### Extracted data
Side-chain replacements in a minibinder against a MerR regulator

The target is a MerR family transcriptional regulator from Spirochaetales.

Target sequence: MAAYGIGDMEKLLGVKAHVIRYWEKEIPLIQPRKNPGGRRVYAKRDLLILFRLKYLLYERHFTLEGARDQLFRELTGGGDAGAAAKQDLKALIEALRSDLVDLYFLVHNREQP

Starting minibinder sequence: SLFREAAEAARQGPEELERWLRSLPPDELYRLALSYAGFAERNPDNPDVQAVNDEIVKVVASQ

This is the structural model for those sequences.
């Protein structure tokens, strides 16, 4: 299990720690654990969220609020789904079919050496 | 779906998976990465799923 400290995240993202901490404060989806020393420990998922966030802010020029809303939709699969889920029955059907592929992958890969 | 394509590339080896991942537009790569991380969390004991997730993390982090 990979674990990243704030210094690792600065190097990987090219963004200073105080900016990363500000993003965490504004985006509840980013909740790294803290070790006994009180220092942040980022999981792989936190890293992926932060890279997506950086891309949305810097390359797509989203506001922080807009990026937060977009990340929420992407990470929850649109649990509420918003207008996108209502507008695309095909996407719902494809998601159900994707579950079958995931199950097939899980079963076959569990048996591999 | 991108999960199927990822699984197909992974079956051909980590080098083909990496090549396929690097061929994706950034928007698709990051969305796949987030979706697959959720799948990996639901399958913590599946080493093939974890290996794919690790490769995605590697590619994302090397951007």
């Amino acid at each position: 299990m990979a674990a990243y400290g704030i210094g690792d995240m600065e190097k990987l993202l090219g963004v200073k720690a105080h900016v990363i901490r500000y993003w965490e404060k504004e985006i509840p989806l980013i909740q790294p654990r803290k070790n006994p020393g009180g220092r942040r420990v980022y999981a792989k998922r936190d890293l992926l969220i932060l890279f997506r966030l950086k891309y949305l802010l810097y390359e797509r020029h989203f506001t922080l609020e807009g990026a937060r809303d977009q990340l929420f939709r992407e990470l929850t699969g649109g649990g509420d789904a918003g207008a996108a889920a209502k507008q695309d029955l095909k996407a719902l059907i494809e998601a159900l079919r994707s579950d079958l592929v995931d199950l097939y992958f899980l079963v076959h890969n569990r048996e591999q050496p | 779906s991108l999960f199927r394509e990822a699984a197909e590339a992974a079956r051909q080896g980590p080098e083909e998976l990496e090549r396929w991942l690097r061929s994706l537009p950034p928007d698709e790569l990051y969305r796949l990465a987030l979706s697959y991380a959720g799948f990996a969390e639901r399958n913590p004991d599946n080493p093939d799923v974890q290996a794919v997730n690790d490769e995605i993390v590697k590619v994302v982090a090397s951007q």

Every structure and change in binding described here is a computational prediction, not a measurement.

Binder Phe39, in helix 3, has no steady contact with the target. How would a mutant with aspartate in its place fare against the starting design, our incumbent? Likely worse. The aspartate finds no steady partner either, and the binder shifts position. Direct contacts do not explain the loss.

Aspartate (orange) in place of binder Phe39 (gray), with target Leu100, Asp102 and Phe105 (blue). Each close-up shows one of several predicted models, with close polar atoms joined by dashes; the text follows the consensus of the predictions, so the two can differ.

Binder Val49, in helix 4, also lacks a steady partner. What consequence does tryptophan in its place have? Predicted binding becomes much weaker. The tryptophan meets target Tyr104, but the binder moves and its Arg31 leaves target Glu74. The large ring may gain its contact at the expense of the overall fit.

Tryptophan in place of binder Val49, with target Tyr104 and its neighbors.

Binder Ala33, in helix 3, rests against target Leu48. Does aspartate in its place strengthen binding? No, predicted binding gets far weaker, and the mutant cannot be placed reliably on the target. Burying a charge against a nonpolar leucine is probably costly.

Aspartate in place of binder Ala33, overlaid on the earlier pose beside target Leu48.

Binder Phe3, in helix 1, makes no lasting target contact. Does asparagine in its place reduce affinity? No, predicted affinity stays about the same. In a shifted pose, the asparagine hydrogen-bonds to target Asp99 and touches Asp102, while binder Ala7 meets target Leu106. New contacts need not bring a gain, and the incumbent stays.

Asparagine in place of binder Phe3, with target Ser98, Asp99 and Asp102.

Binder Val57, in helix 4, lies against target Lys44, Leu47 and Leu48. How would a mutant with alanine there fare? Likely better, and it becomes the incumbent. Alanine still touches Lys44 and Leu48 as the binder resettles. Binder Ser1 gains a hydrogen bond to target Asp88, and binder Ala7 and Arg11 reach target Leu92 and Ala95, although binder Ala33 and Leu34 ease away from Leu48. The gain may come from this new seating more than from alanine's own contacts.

### Problem to work on
In the material above, transcribe exactly the lines beginning at the one with "Binder Ala33, in" and ending at the one with "Aspartate in place", both included.

### Response
Binder Ala33, in helix 3, rests against target Leu48. Does aspartate in its place strengthen binding? No, predicted binding gets far weaker, and the mutant cannot be placed reliably on the target. Burying a charge against a nonpolar leucine is probably costly.

Aspartate in place of binder Ala33, overlaid on the earlier pose beside target Leu48.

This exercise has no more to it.